GIVEN RECORDS |
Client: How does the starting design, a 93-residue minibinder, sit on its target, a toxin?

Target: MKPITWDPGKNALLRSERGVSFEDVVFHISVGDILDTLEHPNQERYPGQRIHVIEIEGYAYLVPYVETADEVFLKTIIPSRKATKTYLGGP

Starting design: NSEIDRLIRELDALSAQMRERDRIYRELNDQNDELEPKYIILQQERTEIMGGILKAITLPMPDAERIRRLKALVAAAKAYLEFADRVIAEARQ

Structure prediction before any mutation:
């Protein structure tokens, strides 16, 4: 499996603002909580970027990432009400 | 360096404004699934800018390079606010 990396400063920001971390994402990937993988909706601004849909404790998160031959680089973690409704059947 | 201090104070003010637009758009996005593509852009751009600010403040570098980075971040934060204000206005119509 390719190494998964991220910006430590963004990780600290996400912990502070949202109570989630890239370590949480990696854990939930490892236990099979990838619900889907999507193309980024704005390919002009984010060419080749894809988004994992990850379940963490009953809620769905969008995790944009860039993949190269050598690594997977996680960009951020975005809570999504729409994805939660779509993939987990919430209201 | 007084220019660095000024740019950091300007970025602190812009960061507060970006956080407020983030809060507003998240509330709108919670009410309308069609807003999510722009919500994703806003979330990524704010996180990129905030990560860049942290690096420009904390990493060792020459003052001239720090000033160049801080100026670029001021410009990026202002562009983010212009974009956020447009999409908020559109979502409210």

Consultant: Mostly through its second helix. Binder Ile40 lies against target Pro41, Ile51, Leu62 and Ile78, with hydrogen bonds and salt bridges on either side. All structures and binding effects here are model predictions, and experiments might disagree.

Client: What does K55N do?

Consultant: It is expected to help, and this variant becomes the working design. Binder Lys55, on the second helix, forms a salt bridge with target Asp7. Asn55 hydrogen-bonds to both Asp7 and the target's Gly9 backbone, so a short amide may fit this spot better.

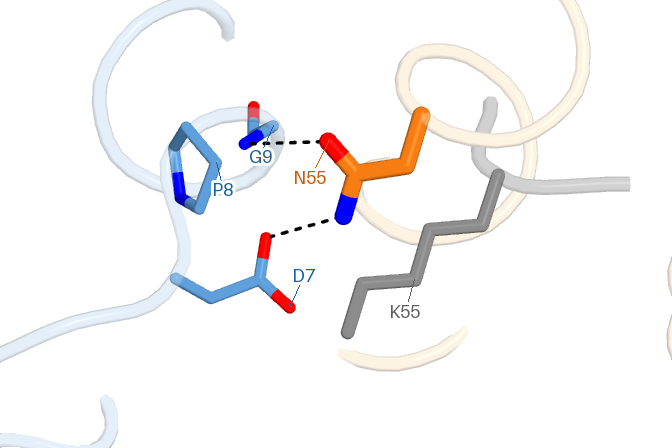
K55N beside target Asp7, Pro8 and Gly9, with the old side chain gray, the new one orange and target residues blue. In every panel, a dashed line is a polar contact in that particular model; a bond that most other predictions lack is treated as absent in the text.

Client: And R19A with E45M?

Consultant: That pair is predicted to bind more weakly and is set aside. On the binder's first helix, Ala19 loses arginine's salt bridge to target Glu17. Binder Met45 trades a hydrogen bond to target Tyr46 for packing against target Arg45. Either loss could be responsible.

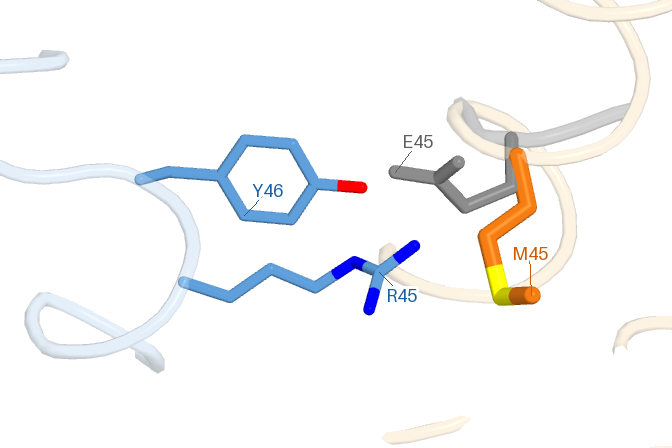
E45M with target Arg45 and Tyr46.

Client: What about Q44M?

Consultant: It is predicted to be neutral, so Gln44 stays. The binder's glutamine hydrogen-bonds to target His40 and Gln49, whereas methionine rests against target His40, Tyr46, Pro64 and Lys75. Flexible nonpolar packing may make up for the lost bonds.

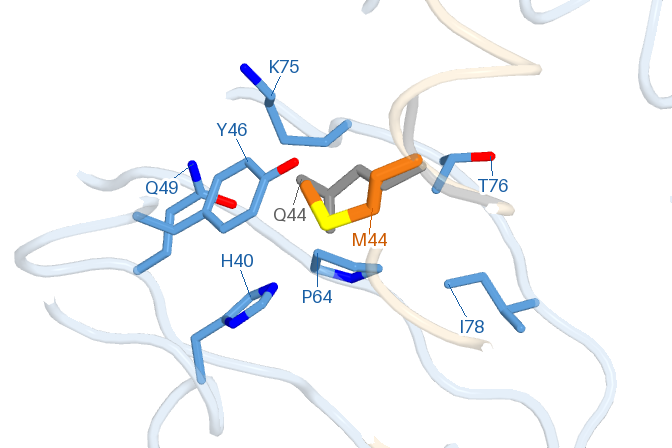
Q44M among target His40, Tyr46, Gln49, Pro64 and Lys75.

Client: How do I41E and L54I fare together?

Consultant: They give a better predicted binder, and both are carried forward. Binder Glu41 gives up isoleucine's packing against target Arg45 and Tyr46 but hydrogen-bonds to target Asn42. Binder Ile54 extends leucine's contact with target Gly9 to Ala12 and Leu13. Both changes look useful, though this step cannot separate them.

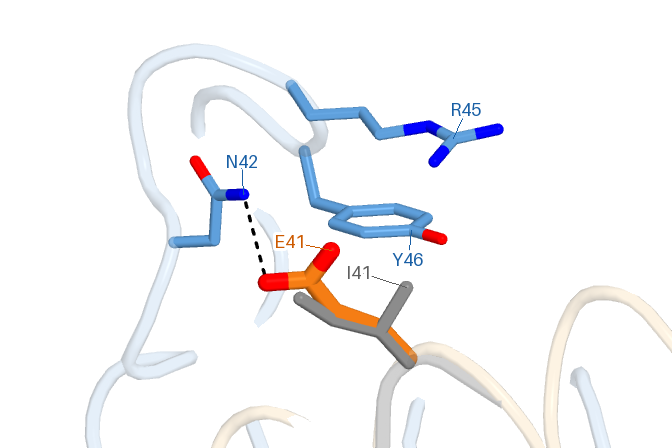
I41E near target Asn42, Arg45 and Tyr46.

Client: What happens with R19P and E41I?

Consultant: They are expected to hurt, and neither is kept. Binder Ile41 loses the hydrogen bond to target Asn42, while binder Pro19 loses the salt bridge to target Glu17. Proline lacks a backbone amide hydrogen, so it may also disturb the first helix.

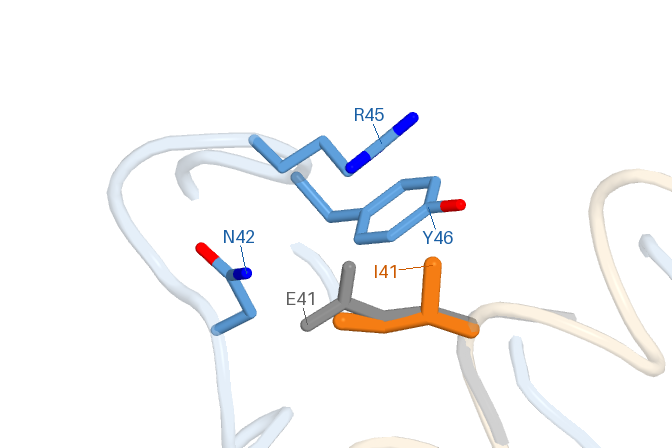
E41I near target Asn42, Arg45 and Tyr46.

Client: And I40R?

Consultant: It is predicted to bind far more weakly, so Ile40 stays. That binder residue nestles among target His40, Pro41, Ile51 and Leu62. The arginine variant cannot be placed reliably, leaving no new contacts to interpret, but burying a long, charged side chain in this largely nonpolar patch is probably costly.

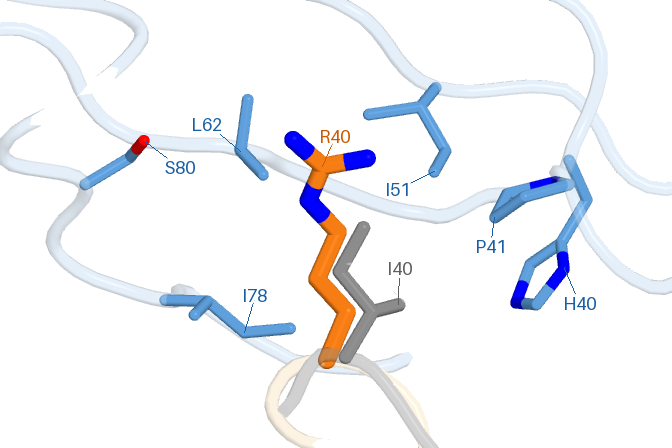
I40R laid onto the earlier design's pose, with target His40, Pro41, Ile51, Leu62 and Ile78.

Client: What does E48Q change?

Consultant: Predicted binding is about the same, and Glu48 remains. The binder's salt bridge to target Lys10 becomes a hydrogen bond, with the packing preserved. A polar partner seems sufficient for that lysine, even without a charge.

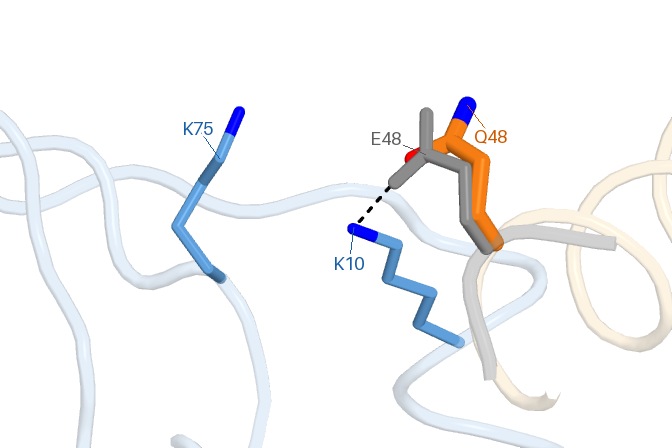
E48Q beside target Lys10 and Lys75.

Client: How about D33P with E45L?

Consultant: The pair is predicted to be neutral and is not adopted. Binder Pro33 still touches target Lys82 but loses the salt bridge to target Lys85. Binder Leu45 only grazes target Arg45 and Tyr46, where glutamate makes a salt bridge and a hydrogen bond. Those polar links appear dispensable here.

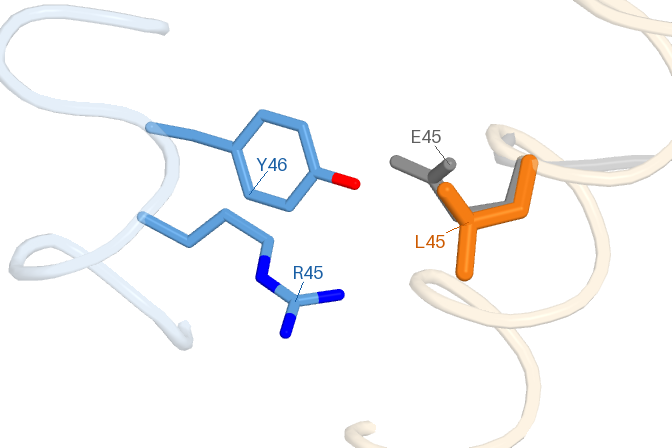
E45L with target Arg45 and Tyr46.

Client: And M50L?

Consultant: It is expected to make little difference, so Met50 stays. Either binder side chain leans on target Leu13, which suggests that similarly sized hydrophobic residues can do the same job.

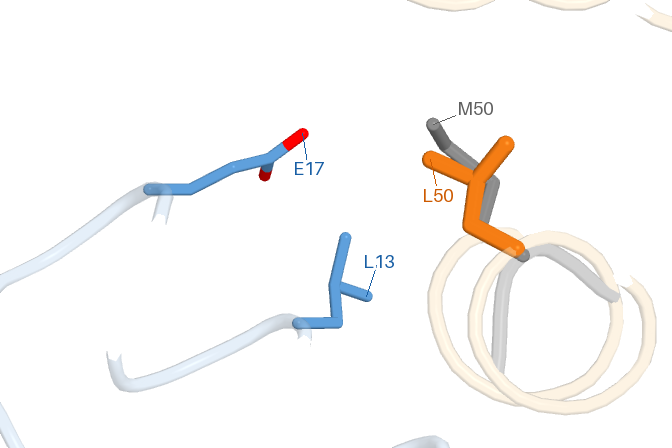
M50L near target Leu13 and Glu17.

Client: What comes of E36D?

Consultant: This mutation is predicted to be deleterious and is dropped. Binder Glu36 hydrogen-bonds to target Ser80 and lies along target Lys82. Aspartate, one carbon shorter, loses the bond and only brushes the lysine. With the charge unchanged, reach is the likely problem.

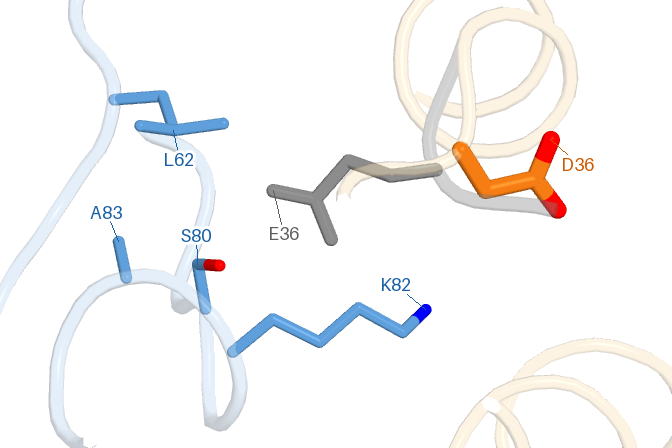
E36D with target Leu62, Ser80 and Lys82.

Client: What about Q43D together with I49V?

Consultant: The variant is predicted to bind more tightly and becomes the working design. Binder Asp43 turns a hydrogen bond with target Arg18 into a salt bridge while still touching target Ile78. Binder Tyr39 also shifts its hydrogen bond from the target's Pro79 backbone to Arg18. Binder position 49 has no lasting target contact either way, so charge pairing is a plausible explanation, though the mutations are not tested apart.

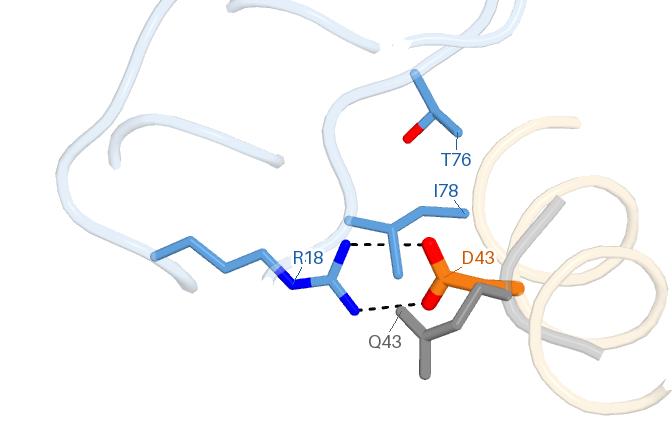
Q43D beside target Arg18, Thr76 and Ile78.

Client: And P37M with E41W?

TASK PROMPT |
Each line between the one holding "Client: How about D33P with E45L?" and the one holding "Consultant: It is expected to make", inclusive, should be copied exactly as it appears above, and pictures should be omitted.

WRITTEN ANSWER |
Client: How about D33P with E45L?

Consultant: The pair is predicted to be neutral and is not adopted. Binder Pro33 still touches target Lys82 but loses the salt bridge to target Lys85. Binder Leu45 only grazes target Arg45 and Tyr46, where glutamate makes a salt bridge and a hydrogen bond. Those polar links appear dispensable here.

E45L with target Arg45 and Tyr46.

Client: And M50L?

Consultant: It is expected to make little difference, so Met50 stays. Either binder side chain leans on target Leu13, which suggests that similarly sized hydrophobic residues can do the same job.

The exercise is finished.